Chad and I drove up to Quang Tri on a motorbike from Hue and tooled around town, which didn’t take very long — it was pretty well flattened in the war and remains small today. On the road behind the train station, we were hailed by some people at a café.

The sheer radiant force of their welcome reeled us in. Soon we were sitting around drinking coffee and looking up words in the phrasebook.

The coffee was awesomely potent, so concentrated it was thick and almost chocolatey. It came in the spotted glasses that everyone seems to use on the north central coast. Were they originally sold with jelly in them, like the glasses my mom collected in the 70s? Did an enterprising gas station give them out free with fill-ups? Or did some super-salesperson make the rounds of every coffee stand and soup stall for 100 miles around?

Yes, they had that much condensed milk in them. And yes, they needed it.

The coffee also came with tiny cups of similarly potent tea, as is often the case up north. I’m not sure what the story is behind that, but it left me buzzing.

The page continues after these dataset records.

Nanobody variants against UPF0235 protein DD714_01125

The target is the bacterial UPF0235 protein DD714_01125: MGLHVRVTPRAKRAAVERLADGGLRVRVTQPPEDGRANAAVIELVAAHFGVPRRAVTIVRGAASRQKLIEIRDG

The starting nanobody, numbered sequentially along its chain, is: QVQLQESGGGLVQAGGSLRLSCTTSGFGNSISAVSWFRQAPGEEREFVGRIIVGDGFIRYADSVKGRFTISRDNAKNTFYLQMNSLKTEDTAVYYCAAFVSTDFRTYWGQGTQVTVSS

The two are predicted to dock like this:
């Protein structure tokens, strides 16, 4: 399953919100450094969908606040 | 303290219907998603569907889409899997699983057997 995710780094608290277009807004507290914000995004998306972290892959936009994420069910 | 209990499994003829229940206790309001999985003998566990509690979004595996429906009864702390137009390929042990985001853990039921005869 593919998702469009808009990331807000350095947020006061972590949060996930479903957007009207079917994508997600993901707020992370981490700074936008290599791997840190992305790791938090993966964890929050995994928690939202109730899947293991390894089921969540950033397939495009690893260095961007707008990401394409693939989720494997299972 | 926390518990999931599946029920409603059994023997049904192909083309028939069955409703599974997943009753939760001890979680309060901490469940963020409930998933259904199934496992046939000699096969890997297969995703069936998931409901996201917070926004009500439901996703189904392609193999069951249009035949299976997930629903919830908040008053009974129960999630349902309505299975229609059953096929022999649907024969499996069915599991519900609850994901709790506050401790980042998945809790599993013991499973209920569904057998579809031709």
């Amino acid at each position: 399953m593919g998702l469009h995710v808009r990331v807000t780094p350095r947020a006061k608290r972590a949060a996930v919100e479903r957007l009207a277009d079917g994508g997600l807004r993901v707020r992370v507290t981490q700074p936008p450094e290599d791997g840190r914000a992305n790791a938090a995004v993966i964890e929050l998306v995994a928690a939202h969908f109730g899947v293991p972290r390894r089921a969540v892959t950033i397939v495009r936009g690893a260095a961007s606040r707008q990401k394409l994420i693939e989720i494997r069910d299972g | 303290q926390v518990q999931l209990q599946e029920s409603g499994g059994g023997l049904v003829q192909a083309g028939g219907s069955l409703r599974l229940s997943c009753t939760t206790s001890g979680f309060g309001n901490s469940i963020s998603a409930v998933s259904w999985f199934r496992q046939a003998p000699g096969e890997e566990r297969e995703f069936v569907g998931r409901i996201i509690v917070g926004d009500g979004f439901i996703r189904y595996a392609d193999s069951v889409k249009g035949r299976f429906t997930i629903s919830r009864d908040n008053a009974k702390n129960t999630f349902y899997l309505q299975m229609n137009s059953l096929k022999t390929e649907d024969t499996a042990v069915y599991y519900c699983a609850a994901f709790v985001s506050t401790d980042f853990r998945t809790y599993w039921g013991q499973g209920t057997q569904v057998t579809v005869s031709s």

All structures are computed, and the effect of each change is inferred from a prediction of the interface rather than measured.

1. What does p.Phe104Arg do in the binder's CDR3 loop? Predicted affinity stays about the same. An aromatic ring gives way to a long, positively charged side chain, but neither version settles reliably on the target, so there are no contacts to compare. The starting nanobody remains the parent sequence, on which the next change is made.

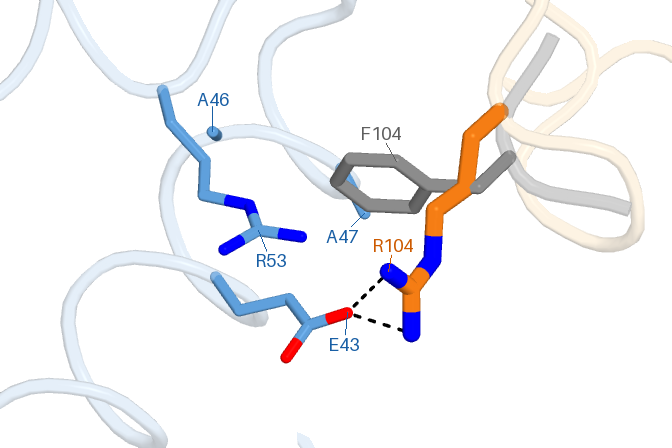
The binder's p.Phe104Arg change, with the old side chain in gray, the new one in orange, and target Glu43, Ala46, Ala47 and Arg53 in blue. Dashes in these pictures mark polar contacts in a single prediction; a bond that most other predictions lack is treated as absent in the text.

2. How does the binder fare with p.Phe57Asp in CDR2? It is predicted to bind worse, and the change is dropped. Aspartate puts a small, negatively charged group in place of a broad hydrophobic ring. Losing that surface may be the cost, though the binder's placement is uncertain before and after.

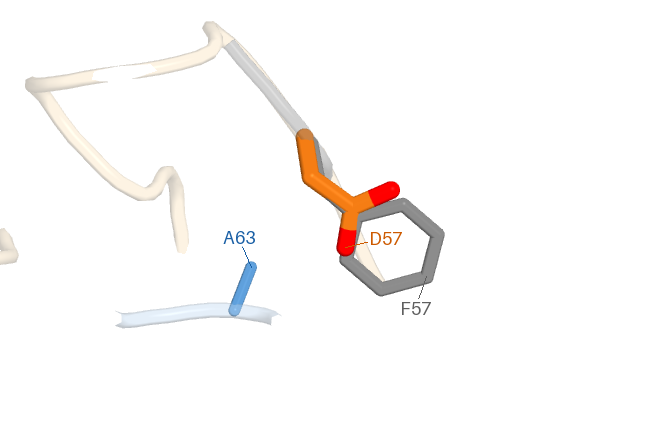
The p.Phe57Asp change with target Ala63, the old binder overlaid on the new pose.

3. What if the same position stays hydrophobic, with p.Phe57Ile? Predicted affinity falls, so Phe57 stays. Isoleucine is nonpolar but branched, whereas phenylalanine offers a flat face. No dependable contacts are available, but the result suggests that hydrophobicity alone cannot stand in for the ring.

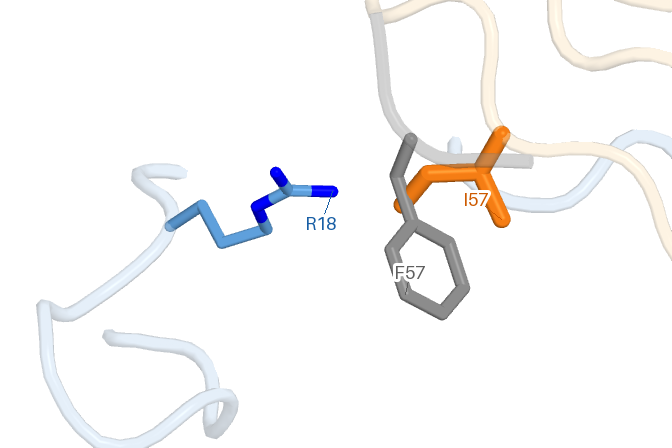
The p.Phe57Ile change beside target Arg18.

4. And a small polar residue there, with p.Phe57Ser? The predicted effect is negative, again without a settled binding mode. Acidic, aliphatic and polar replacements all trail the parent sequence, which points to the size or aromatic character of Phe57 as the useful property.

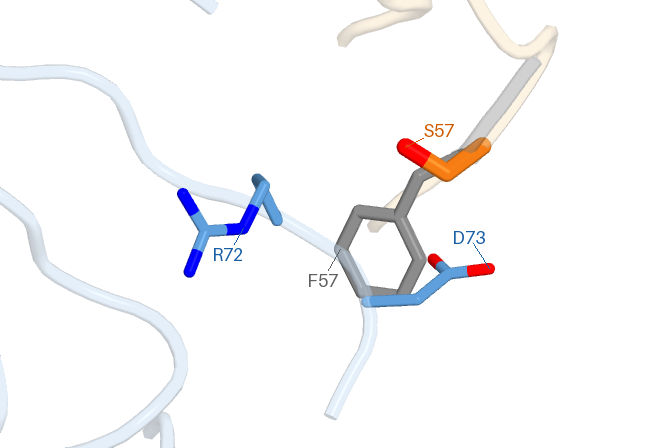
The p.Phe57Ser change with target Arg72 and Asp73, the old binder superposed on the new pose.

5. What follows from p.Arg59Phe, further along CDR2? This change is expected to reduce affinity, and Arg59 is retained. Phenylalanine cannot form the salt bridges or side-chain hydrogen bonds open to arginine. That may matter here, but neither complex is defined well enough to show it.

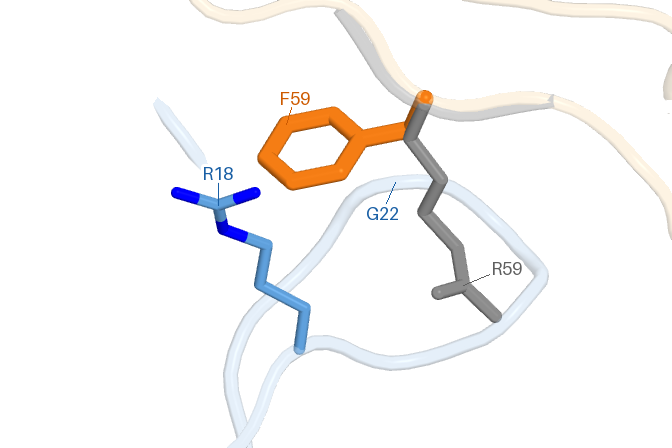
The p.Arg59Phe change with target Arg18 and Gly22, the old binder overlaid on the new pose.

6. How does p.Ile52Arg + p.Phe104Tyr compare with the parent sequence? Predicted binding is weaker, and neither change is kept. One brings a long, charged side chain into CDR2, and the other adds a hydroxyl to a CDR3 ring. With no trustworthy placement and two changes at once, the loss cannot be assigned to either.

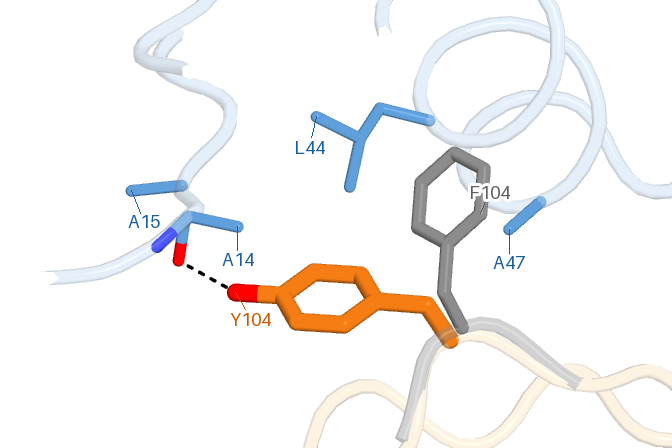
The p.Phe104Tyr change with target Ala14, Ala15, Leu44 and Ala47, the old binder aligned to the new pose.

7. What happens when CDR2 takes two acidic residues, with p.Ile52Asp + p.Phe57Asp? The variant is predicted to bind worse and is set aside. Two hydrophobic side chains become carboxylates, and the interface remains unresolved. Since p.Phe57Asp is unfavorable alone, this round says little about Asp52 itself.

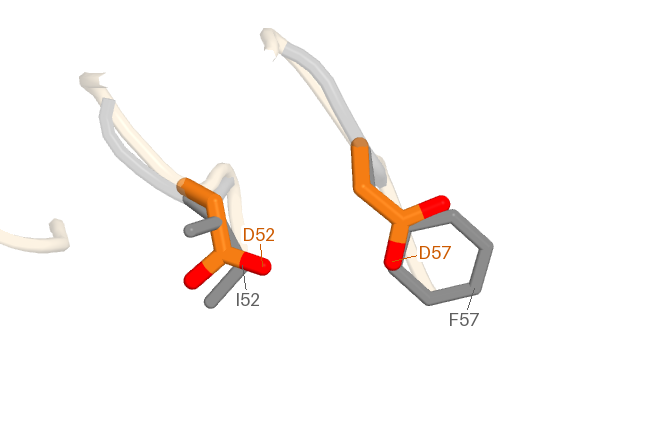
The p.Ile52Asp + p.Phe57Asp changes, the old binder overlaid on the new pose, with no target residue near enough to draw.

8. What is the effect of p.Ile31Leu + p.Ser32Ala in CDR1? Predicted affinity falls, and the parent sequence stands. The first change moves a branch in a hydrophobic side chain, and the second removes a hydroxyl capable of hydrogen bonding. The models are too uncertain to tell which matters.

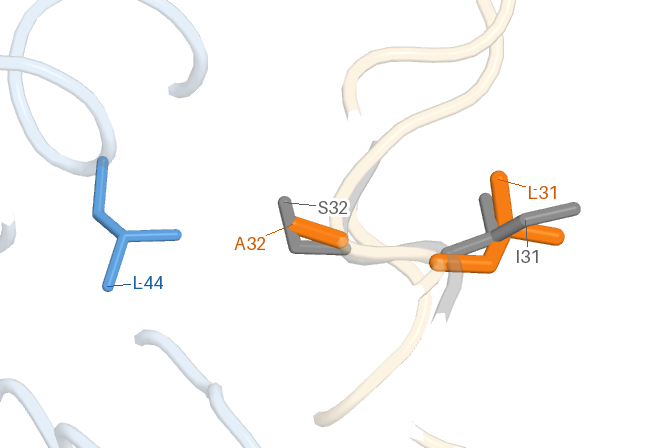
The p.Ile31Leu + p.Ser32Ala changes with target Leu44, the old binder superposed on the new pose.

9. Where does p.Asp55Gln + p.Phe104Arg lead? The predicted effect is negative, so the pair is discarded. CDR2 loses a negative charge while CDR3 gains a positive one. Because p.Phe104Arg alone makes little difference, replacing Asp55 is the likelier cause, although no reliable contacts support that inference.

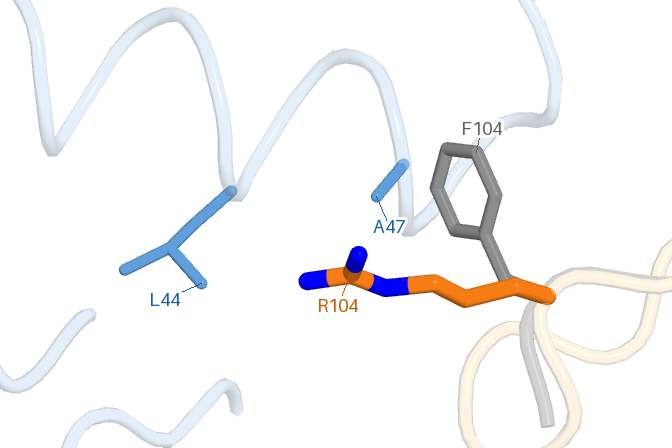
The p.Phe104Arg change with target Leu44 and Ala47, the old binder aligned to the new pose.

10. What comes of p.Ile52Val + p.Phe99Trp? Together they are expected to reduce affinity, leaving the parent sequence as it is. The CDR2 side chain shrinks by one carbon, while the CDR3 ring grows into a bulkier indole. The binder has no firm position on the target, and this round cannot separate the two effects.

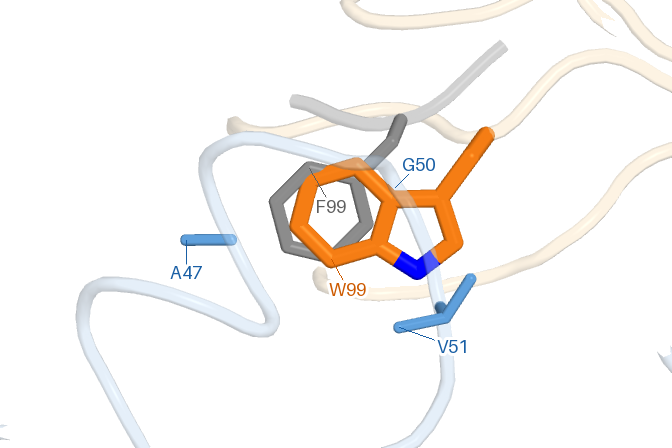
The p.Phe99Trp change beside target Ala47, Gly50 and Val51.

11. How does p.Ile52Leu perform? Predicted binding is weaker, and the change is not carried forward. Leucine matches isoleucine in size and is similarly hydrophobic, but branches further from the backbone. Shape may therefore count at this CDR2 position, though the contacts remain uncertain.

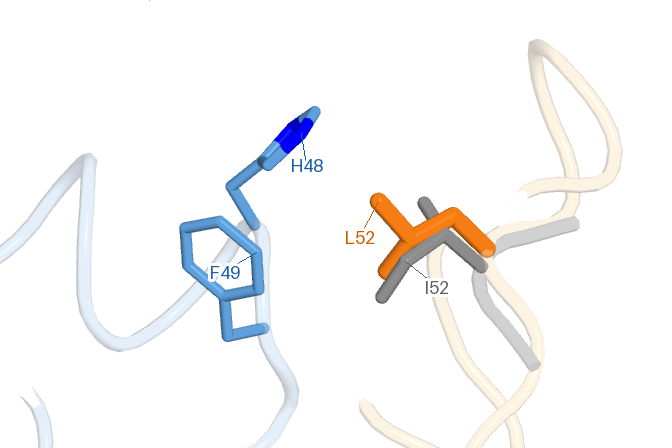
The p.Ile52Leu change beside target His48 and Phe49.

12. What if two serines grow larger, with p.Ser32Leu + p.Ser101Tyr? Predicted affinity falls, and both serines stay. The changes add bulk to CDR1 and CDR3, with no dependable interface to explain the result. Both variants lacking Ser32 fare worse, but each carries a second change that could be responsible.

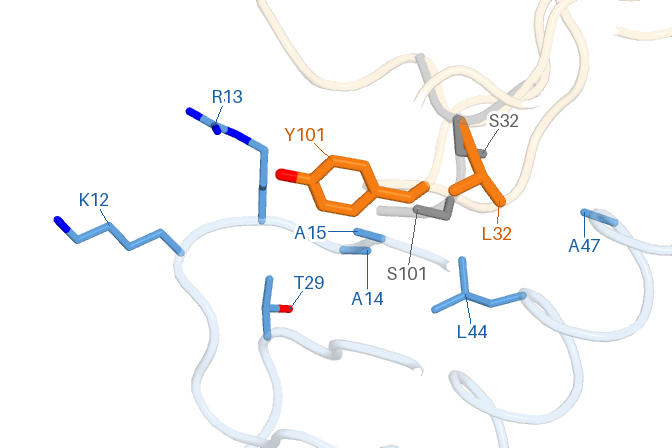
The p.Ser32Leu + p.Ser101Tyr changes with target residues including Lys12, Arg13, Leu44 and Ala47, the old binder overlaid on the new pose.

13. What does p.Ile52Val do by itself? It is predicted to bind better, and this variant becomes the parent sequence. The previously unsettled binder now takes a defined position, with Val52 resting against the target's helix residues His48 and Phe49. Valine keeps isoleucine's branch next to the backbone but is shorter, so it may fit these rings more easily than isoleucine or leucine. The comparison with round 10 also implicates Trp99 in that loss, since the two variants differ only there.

We figured out everyone’s ages and how many kids they had, and then our host, Phu, had to leave. We downed our last life-giving gulp of coffee and hit the road too, glad to find Quang Tri a much friendlier place than Dad experienced in 1967.

Dadlands: Hue

Dad didn’t write much about Hue, probably to avoid upsetting my mom. Only by way of a picture caption in one of his letters do I know that he was there at all. (The picture has since disappeared.)

All it says is:

Hue. We were flying a medical evac mission. This was not long after Tet.

Hue was among the bloodiest and most grueling battles of the Tet Offensive, so, depending on what “not long” means, I’m guessing flying medical evac from there wasn’t very pleasant. Also, Dad hated blood, needles and anything else having to do with hospitals. But he liked being useful. Shortly after beginning his tour, when he started flying combat-related missions, he wrote this:

The flying is interesting and challenging and best of all, it’s important. The Army and Marines depend a great deal on airlift. … Sometimes we evacuate the wounded troops which is a job I don’t like to do. I’ll do everything in my power to get a wounded kid out though. It’s a great comfort to the troops over here to know that they will be evacuated very quickly if they are wounded. — Oct. 6, 1967, Tuy Hoa

As for me, it was horrifying to realize that American bombs had destroyed Hue, with its walled palace compound modeled on the Forbidden City.

The compound only dates back to the early 1800s, but the place has a magic beyond its years. The sprawling, leafy grounds practically insist that you lounge around for an afternoon.

Some of the structures have been spectacularly restored since the war while others are still in shambles. You can wander to neglected spots and feel like you’re the only person who’s been there in decades.

We did, in fact, lounge around the grounds for most of the day, watching the caretakers whip the place into shape. The biennial Hue Festival was just a few days away and there were statues to polish and lanterns to hang.

They were even making decorations out of conical hats, one of the city’s most famous products.

Hue. Magical. I can only hope it stays undisturbed for centuries to come.